Abby, Jordan, and Paula (all student names are pseudonyms) are in the room on time to hear the news items and be a part of the student community. Chris typically arrives 10 minutes after first period has started; he gets a pass and heads to class. Chris rides the city bus to school, as do many of the students. He missed breakfast. Caitlin probably won’t be in today. Her mother is illiterate, cannot sign her own name, and relies on her daughter to navigate any services or medical appointments needing reading and writing skills. Candace makes it to first period about 30 minutes into the class period. At 15, she is responsible for getting her four siblings up, fed, and dressed. Her brother died over the summer in an accident. Tom usually arrives about 10:00 a.m. On paper, he lives with his mother, but his grandmother will take care of him depending on his mother’s mood. His grandmother thinks that her daughter should raise her own children. Over winter break, Tom was not sure where he would be sleeping. Brian leaves at 2:30 p.m. every afternoon in order to meet the bus that brings home his younger special needs brother from elementary school.

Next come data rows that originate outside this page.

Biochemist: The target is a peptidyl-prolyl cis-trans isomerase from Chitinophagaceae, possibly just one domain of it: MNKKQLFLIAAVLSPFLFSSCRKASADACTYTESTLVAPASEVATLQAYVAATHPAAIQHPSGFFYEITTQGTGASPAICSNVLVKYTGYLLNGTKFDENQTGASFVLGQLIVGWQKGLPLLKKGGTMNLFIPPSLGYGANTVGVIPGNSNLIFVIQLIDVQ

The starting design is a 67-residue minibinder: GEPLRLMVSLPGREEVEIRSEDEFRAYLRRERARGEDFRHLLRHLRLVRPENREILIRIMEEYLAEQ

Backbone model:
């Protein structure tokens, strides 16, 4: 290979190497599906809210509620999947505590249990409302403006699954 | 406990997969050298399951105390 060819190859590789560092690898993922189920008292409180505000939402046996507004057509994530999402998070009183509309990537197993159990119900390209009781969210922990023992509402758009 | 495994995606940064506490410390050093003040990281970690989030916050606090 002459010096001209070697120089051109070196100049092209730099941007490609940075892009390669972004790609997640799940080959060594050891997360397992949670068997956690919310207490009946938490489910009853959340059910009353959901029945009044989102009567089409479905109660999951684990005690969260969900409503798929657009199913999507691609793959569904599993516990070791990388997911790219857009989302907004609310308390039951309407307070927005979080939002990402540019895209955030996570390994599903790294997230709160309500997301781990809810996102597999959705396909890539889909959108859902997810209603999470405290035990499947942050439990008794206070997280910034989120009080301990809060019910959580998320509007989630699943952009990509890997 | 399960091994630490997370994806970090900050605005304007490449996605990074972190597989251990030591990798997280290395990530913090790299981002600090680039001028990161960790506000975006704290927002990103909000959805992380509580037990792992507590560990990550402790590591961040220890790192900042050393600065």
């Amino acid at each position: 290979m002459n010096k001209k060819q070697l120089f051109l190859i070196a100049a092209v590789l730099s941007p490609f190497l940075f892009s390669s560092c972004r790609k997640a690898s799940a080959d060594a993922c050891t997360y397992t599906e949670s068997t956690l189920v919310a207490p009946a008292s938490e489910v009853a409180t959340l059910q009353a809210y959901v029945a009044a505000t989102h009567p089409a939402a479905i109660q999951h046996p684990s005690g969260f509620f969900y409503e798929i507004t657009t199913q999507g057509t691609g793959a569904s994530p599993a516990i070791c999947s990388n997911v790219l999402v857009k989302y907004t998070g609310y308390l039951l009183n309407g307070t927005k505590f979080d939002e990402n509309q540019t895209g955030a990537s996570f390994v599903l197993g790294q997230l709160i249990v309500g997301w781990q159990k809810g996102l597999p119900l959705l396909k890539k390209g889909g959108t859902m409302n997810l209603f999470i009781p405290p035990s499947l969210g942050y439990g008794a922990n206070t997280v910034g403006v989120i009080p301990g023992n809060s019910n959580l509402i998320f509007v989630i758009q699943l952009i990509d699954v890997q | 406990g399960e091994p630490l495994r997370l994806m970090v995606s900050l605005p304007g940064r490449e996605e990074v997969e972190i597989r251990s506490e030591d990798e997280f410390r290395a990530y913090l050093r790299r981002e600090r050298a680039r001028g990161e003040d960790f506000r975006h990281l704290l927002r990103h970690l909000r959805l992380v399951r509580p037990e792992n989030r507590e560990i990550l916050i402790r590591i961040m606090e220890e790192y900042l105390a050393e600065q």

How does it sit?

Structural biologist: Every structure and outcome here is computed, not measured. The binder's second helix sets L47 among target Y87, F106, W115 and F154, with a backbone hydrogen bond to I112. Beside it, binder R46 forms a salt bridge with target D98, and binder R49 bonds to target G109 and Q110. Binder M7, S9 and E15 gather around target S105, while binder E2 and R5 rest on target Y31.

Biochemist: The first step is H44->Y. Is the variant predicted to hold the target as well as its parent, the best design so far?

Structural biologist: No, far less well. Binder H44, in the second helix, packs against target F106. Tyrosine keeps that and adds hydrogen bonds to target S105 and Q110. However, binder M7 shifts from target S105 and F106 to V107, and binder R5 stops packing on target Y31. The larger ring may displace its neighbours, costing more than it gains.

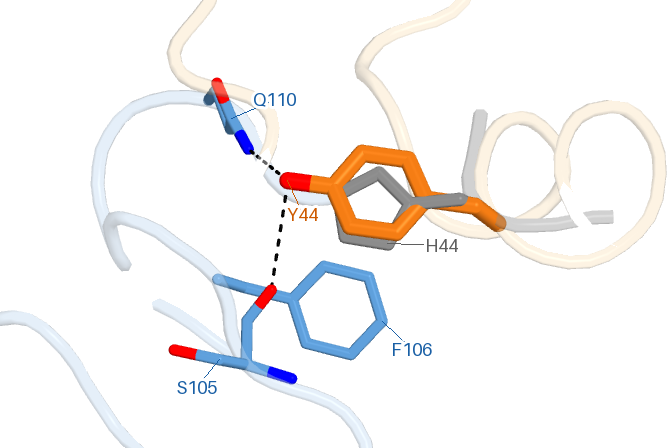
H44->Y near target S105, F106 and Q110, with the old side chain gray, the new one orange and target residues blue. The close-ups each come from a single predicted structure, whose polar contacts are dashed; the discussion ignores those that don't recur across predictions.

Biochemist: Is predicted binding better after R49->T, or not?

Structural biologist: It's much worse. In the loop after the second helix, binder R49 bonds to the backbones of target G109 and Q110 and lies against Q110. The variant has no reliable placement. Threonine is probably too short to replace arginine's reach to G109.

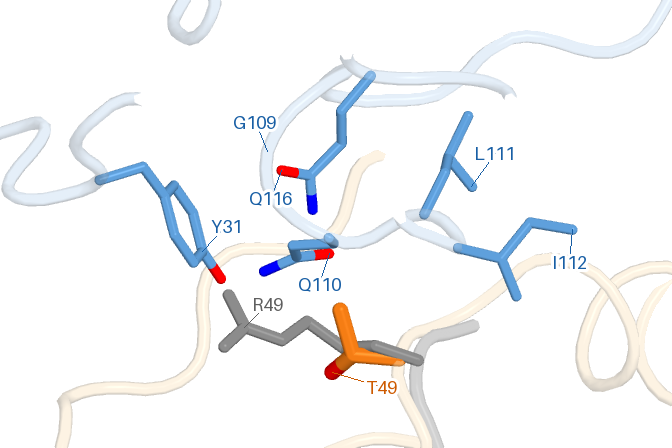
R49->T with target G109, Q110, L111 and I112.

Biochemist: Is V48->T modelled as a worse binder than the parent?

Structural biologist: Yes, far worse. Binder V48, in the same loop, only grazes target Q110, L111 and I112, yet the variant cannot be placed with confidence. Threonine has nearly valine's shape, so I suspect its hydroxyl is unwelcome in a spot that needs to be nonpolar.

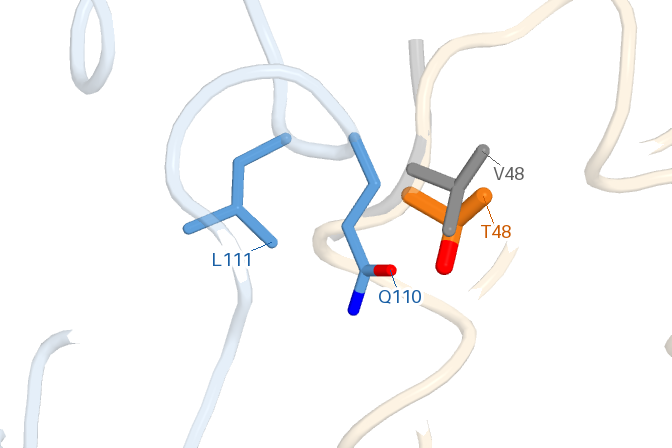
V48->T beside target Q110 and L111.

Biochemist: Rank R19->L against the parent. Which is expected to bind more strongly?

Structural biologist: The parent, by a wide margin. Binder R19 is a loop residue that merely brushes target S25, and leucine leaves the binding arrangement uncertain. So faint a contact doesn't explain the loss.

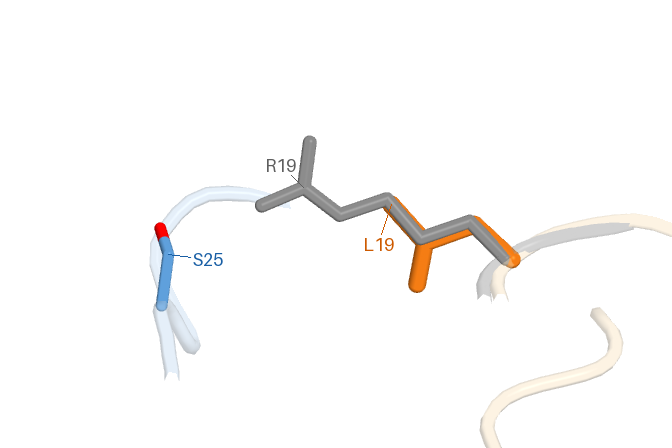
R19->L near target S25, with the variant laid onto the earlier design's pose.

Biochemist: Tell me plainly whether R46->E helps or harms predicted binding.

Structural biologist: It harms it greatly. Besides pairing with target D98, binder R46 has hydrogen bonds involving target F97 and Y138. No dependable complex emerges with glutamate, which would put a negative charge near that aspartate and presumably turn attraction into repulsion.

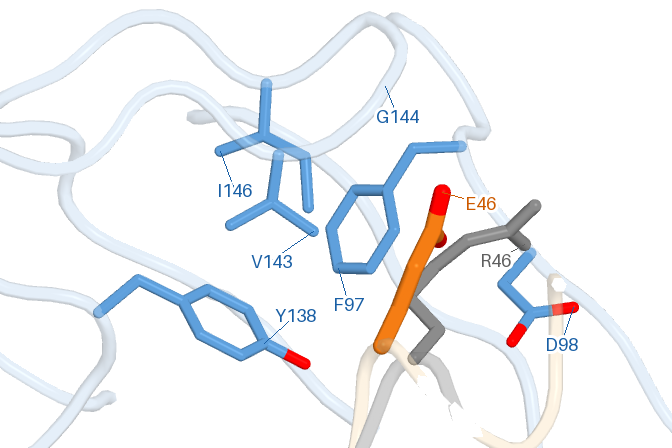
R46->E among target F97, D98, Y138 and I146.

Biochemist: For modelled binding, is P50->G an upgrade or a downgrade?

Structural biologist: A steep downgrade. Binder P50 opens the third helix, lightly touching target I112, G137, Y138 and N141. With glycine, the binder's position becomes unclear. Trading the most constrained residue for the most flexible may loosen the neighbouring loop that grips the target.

A portion of the students who have jobs leave before the official end of the school day. A handful of students work to pay for most or all of their family’s expenses. Six to twelve of the students (the actual number changes throughout the year) have agency monitors who check on their assigned adolescent case on a regular basis. Monitored students may be living at home, in temporary foster placements, or in group homes. Monitors representing a dozen different agencies visit the school on no particular schedule to meet with their student clients. Students are out of class up to 20 minutes during these visits. Family communication and customary support systems have been shattered for most of these students. Each student copes with these changes and challenges in different ways.